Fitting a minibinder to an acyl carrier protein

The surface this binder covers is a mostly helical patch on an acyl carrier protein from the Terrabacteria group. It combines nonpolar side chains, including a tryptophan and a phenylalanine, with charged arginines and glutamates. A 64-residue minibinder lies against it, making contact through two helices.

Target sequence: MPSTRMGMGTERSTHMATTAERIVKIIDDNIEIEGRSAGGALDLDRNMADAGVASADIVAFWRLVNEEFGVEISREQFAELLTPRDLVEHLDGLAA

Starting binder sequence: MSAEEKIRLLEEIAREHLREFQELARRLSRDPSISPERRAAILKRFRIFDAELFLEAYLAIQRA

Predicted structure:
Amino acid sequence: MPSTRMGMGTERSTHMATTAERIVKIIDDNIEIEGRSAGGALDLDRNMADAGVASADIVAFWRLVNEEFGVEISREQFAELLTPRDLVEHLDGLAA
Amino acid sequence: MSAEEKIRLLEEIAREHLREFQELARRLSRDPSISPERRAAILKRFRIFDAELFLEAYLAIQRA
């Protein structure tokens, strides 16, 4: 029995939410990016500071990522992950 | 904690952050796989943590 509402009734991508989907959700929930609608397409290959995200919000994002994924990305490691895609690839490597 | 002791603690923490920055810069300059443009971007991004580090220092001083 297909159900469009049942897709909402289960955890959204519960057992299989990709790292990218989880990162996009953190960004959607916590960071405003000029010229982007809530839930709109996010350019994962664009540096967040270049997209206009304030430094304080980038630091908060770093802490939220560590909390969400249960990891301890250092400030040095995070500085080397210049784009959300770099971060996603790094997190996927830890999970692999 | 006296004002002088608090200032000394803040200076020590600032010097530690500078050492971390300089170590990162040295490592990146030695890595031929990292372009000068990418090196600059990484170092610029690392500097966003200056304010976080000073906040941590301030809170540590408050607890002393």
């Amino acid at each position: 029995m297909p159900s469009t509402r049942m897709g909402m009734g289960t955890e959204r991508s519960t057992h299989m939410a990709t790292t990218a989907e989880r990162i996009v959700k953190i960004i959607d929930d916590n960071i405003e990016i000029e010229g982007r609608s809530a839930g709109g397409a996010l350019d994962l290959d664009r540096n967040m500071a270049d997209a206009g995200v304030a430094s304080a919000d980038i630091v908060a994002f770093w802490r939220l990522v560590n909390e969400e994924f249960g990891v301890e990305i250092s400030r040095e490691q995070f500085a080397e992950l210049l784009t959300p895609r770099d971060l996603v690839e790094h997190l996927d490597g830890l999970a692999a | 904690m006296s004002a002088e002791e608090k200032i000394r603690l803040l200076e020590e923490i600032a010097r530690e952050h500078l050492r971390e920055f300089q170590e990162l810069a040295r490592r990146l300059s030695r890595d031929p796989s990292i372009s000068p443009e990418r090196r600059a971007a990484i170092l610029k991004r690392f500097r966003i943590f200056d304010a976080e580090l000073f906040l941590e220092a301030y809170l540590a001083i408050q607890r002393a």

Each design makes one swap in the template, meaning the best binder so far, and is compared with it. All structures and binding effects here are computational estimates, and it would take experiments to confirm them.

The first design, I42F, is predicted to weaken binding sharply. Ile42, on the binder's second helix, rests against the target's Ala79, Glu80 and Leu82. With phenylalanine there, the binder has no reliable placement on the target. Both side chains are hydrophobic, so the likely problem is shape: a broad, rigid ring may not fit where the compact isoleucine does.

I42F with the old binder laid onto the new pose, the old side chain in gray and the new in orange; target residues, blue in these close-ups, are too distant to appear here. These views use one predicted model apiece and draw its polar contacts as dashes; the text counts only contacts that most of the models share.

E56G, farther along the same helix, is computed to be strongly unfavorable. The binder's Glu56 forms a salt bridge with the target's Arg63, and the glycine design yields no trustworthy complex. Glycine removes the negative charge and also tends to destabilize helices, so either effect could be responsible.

Task to carry out:
Check each line above for the word "MPSTRMGMGTERSTHMATTAERIVKIIDDNIEIEGRSAGGALDLDRNMADAGVASADIVAFWRLVNEEFGVEISREQFAELLTPRDLVEHLDGLAA", and give only the number of lines that contain it.

Result of the exercise:
2